◆ **Items from a dataset**:

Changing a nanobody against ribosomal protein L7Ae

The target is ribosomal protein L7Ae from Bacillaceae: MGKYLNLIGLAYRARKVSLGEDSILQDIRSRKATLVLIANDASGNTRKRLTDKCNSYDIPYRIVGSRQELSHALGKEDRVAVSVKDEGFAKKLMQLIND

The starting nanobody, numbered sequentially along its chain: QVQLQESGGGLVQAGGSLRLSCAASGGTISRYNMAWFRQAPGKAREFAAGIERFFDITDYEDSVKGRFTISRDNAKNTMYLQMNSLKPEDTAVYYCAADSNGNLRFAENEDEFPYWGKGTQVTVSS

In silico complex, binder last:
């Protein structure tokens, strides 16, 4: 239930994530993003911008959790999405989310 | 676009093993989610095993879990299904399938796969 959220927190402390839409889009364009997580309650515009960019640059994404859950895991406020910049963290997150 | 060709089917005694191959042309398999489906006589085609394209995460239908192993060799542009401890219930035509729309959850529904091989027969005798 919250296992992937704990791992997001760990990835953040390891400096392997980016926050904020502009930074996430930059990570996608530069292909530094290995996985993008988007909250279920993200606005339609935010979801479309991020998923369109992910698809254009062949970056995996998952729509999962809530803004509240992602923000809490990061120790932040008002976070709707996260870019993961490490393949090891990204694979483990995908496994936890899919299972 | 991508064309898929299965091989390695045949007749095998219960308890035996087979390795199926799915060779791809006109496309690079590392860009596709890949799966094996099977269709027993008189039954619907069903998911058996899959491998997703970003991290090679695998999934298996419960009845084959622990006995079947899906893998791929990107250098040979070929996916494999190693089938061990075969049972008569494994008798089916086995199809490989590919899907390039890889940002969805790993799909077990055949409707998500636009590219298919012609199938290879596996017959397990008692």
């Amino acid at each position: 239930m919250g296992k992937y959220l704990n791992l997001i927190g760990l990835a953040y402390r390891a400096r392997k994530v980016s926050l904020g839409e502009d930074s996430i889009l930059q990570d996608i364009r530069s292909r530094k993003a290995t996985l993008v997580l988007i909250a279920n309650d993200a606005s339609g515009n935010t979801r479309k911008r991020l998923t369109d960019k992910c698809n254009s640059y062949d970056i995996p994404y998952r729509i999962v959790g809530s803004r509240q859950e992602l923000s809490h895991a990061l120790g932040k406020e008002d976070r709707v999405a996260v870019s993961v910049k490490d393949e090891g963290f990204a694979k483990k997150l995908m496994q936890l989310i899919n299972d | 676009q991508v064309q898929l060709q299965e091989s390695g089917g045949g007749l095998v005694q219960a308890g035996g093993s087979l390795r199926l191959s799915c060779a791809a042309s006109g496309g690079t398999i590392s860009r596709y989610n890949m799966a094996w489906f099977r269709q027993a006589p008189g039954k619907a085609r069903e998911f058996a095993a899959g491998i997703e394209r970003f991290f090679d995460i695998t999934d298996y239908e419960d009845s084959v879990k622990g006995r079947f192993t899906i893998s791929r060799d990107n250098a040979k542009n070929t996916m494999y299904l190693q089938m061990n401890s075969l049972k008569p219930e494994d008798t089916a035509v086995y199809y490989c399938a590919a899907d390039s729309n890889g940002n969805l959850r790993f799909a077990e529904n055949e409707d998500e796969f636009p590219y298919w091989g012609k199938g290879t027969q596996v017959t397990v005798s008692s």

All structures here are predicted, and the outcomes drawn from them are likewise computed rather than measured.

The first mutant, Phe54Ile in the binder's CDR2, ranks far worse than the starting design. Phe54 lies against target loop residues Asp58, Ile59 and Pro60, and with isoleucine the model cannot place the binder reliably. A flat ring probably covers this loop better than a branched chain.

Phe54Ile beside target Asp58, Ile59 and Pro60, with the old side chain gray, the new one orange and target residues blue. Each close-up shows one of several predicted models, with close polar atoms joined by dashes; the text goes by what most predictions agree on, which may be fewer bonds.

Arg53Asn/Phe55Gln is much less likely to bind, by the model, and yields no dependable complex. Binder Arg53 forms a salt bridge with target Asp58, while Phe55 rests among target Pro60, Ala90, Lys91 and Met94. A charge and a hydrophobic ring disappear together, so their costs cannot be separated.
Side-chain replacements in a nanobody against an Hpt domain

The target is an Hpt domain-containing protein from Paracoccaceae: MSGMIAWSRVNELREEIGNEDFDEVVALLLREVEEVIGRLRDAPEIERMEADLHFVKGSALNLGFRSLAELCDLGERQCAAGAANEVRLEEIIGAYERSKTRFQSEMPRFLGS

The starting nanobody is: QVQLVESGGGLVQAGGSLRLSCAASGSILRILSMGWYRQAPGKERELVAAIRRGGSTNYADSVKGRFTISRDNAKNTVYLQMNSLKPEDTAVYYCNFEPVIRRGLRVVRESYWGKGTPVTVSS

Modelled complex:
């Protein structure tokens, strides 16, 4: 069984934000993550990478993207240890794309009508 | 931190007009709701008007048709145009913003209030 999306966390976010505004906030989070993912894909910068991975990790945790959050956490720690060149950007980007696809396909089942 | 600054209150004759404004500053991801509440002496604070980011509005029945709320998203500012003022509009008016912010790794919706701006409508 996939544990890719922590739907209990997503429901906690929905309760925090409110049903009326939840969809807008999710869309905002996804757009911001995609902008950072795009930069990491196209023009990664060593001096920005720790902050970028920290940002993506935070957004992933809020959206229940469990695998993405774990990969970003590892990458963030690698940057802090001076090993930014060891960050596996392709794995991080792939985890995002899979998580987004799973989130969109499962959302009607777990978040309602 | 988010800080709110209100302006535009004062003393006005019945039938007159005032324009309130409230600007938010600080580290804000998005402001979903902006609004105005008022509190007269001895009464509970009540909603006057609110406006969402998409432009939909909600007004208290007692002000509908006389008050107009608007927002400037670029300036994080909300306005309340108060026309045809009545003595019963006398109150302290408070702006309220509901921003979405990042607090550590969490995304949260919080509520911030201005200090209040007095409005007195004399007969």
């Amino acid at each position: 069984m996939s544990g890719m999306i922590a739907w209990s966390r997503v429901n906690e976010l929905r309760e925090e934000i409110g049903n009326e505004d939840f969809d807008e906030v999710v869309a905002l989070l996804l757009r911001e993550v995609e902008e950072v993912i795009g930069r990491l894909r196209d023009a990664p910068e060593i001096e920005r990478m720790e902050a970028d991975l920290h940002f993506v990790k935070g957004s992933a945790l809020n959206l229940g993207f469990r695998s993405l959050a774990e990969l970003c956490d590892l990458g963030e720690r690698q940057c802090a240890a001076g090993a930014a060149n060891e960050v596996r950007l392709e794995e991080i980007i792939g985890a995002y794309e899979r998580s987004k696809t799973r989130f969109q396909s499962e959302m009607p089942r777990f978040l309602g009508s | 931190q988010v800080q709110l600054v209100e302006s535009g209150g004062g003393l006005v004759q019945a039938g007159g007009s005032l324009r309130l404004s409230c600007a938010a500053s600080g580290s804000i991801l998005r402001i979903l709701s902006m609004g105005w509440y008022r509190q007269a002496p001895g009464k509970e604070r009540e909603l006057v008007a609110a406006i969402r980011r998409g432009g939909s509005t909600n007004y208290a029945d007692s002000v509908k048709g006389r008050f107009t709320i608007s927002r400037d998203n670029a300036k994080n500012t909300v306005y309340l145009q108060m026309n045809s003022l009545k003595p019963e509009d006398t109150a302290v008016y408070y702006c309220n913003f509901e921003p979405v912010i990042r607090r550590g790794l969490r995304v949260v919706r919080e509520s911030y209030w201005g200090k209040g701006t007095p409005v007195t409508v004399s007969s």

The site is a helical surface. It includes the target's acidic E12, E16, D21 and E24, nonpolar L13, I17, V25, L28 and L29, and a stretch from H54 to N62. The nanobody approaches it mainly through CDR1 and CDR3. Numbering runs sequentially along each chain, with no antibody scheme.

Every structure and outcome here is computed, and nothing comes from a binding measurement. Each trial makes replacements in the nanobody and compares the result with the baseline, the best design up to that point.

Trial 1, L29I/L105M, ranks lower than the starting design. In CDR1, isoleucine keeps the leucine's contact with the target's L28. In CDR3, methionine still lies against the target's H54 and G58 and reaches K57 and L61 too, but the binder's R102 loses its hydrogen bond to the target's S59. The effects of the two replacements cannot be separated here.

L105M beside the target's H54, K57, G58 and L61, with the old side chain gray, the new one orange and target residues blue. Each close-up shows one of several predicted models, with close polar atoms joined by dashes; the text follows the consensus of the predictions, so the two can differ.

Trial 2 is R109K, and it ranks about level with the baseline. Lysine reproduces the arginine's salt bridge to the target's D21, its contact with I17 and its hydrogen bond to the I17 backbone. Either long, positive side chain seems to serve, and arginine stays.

◆ **About this exercise**:
Among the lines above, find those holding "ribosomal" and copy each one.

◆ **Written solution**:
Changing a nanobody against ribosomal protein L7Ae
The target is ribosomal protein L7Ae from Bacillaceae: MGKYLNLIGLAYRARKVSLGEDSILQDIRSRKATLVLIANDASGNTRKRLTDKCNSYDIPYRIVGSRQELSHALGKEDRVAVSVKDEGFAKKLMQLIND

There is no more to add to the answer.